**AIM OF THE TASK:** Among the records below, find the lines that hold the word "sibirica" and report how many there are, with no other words.

(Records from a data collection)
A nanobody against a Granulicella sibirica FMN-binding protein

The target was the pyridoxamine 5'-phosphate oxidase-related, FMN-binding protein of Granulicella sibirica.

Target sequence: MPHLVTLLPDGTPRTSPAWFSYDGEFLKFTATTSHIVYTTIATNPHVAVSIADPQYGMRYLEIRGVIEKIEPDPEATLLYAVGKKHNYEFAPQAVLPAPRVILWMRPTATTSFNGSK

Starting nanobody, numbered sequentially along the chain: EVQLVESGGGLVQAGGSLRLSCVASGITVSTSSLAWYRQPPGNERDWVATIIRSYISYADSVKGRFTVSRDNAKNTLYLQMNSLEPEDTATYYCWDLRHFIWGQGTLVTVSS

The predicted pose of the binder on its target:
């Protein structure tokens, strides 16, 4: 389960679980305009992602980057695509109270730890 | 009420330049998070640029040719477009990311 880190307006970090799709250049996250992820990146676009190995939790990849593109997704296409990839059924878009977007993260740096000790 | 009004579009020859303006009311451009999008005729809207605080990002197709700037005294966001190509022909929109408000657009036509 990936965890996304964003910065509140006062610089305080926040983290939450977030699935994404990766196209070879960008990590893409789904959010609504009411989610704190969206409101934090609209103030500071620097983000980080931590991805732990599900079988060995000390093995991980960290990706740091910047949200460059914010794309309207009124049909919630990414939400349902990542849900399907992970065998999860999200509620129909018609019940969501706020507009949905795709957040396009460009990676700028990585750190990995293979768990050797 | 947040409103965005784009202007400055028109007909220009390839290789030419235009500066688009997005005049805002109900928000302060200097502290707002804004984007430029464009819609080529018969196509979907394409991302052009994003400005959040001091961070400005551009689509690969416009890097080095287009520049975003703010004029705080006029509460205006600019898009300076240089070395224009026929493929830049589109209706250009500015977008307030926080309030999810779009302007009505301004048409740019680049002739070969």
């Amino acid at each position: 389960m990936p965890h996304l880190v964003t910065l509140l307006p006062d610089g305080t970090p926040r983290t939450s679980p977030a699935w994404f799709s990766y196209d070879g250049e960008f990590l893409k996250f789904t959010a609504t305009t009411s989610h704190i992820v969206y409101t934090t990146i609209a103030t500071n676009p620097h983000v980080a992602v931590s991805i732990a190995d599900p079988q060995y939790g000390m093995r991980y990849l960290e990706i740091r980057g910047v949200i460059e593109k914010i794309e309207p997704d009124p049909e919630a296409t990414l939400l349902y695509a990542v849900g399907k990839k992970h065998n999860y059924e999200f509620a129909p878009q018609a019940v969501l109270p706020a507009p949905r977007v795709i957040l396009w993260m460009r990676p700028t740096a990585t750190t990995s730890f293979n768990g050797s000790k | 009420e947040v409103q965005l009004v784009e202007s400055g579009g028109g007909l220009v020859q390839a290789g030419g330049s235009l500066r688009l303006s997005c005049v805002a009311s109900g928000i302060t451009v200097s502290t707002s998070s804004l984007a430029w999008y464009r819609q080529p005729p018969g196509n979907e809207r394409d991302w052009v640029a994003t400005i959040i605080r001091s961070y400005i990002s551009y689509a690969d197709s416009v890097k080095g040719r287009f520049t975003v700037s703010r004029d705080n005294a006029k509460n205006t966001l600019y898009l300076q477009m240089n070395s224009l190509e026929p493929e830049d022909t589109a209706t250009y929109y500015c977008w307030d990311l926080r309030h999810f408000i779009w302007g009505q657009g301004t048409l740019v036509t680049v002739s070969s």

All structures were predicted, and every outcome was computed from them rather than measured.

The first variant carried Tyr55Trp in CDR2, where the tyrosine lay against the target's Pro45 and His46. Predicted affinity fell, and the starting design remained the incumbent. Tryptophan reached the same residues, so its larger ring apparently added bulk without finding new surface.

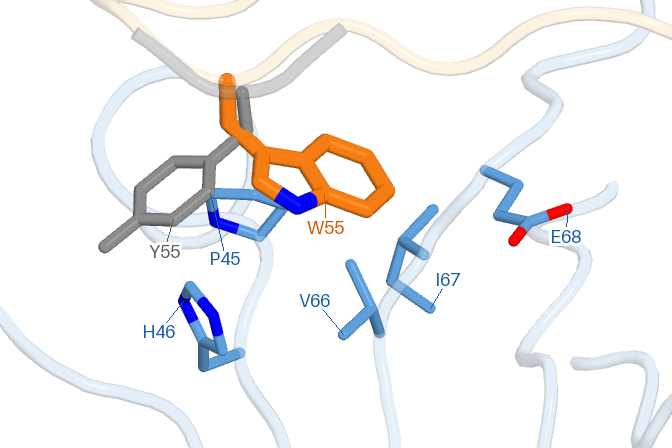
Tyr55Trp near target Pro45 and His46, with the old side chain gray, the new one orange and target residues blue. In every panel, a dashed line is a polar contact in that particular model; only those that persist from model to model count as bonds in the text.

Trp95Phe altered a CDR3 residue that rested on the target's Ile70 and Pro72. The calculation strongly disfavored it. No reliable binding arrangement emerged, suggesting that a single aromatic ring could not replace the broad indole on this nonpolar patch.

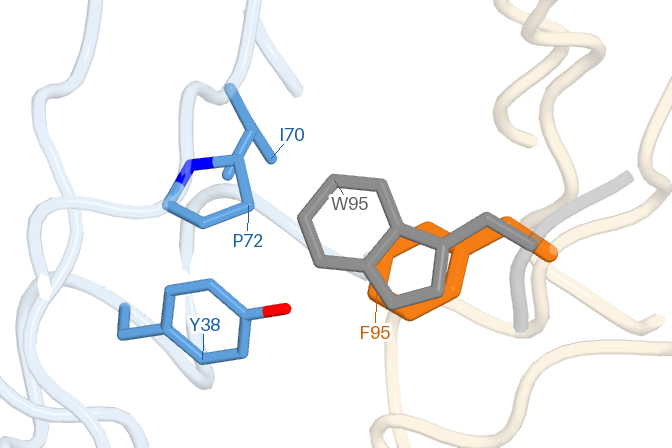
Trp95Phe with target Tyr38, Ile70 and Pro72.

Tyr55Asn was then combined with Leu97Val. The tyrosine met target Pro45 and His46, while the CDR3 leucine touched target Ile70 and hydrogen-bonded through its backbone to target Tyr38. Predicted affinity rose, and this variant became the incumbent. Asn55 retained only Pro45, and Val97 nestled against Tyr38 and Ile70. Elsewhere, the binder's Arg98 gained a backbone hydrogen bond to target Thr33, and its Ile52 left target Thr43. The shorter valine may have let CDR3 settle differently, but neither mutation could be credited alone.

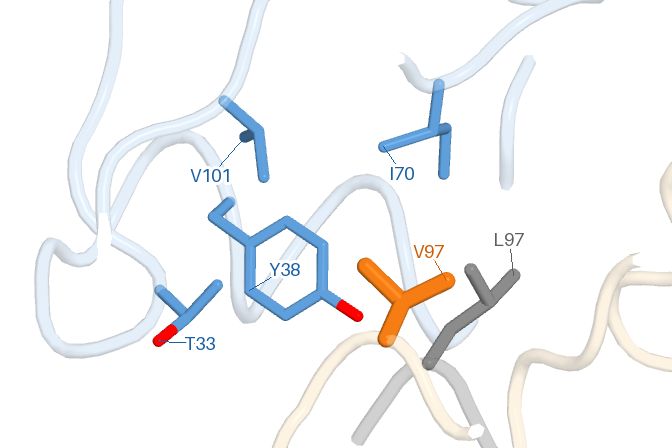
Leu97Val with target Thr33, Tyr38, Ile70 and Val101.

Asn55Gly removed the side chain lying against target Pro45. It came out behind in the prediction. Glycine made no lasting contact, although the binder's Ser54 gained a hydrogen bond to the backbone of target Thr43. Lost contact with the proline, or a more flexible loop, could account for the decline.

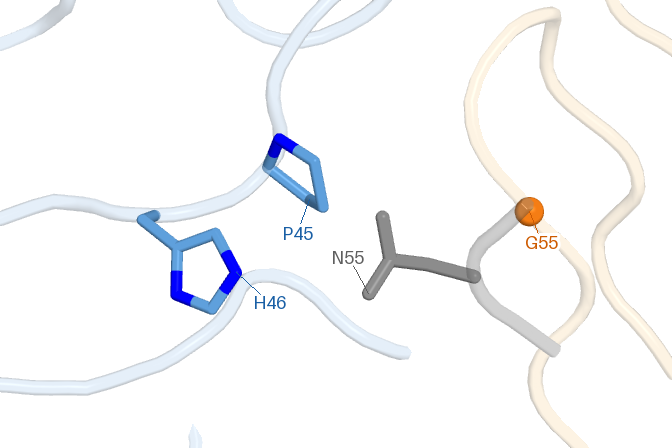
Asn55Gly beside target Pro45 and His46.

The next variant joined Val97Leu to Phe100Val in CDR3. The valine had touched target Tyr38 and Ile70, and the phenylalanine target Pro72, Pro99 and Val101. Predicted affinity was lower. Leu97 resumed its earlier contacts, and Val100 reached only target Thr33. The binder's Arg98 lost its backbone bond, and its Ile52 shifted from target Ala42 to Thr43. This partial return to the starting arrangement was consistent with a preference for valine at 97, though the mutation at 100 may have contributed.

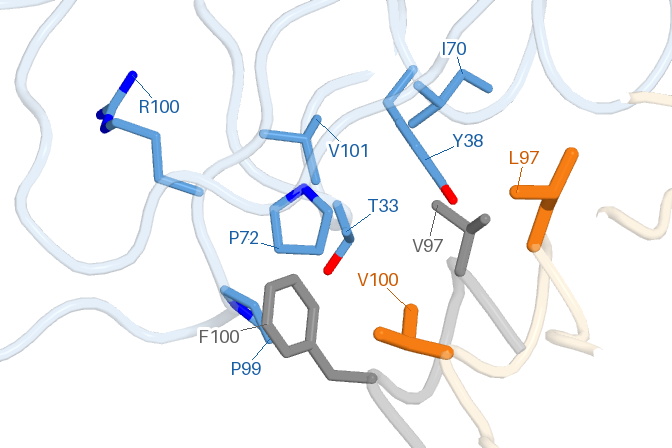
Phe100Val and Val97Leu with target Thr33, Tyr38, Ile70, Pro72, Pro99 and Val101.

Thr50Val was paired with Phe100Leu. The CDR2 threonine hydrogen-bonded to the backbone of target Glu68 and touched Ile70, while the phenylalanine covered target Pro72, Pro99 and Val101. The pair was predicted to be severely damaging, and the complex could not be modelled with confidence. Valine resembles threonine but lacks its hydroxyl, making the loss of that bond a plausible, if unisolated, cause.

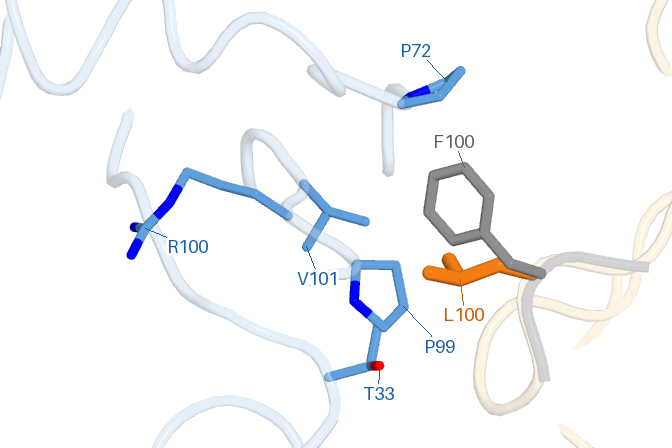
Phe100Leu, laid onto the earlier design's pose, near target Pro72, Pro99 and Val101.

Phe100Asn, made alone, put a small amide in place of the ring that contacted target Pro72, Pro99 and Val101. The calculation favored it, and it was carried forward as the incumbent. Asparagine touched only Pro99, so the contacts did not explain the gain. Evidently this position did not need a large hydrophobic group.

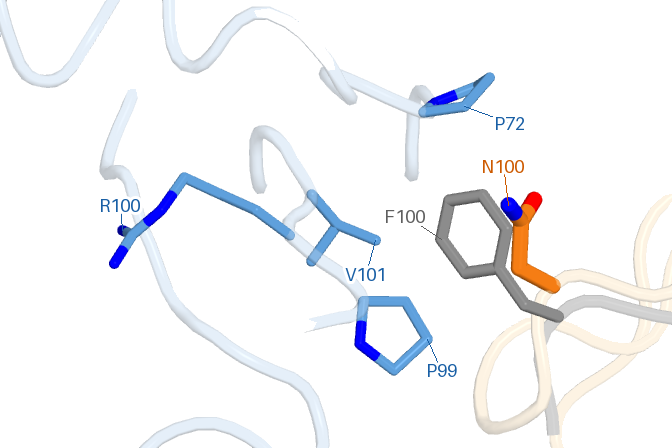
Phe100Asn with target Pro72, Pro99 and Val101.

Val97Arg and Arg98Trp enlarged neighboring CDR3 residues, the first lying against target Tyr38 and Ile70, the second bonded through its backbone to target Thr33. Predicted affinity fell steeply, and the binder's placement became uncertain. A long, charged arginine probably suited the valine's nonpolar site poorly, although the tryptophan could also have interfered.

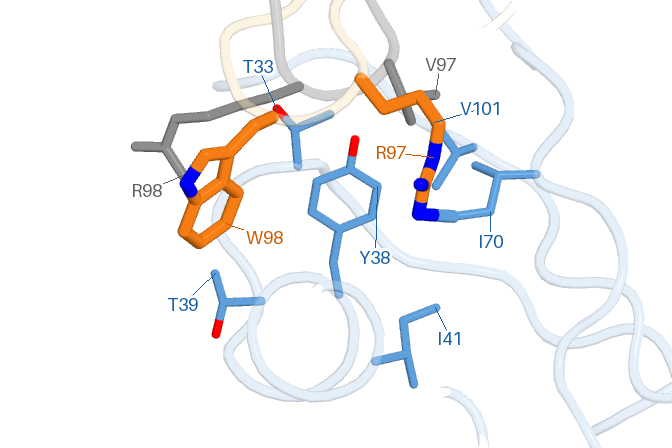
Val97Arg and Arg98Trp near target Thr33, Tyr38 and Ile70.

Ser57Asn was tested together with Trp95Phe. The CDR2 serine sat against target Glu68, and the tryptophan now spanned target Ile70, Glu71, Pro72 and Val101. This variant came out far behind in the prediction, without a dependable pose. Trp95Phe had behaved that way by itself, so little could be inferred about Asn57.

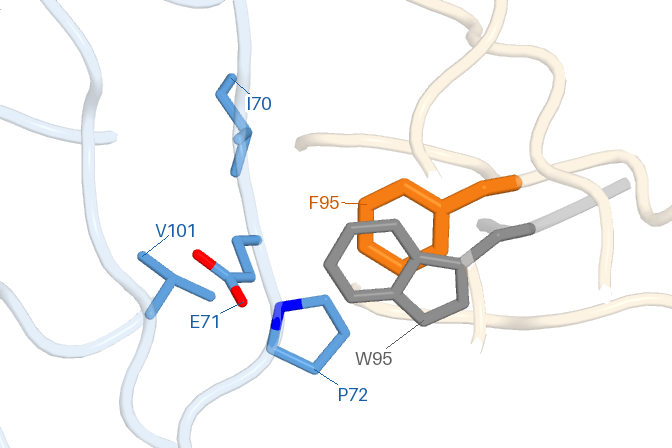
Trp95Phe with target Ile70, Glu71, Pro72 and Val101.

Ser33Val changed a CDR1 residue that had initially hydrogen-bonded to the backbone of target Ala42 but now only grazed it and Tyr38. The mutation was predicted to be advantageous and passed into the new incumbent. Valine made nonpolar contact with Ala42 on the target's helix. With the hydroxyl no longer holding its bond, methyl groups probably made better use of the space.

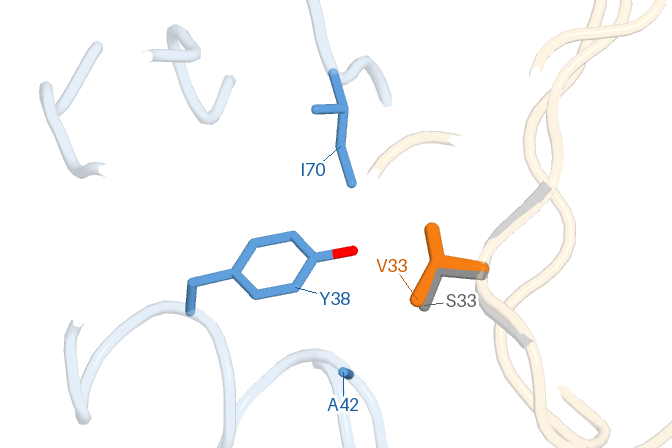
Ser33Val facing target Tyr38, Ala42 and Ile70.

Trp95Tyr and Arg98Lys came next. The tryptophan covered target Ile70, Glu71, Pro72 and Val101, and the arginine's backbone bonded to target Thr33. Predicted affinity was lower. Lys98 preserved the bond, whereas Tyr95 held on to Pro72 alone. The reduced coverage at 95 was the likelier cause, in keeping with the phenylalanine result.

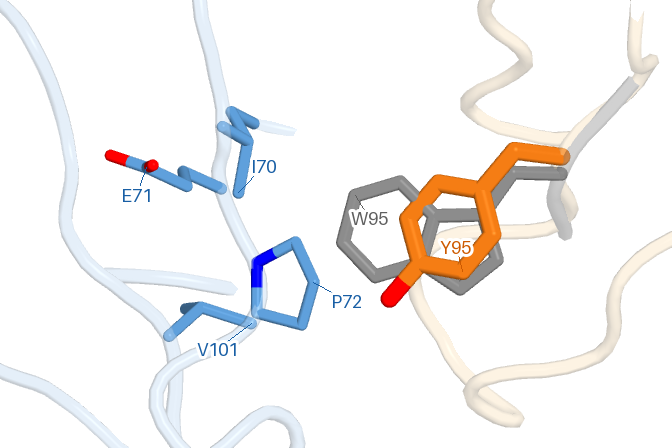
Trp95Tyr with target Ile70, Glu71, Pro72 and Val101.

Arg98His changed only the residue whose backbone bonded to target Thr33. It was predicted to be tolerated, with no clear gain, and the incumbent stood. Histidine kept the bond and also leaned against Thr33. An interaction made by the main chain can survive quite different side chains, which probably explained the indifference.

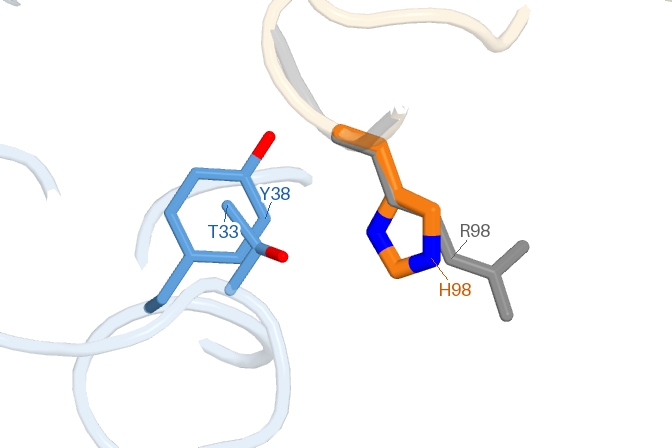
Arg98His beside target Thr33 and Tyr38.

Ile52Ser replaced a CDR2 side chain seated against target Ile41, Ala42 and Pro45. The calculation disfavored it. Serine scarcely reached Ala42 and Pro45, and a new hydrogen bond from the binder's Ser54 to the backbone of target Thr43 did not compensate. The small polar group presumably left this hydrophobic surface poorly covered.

**EXERCISE SOLUTION:** 2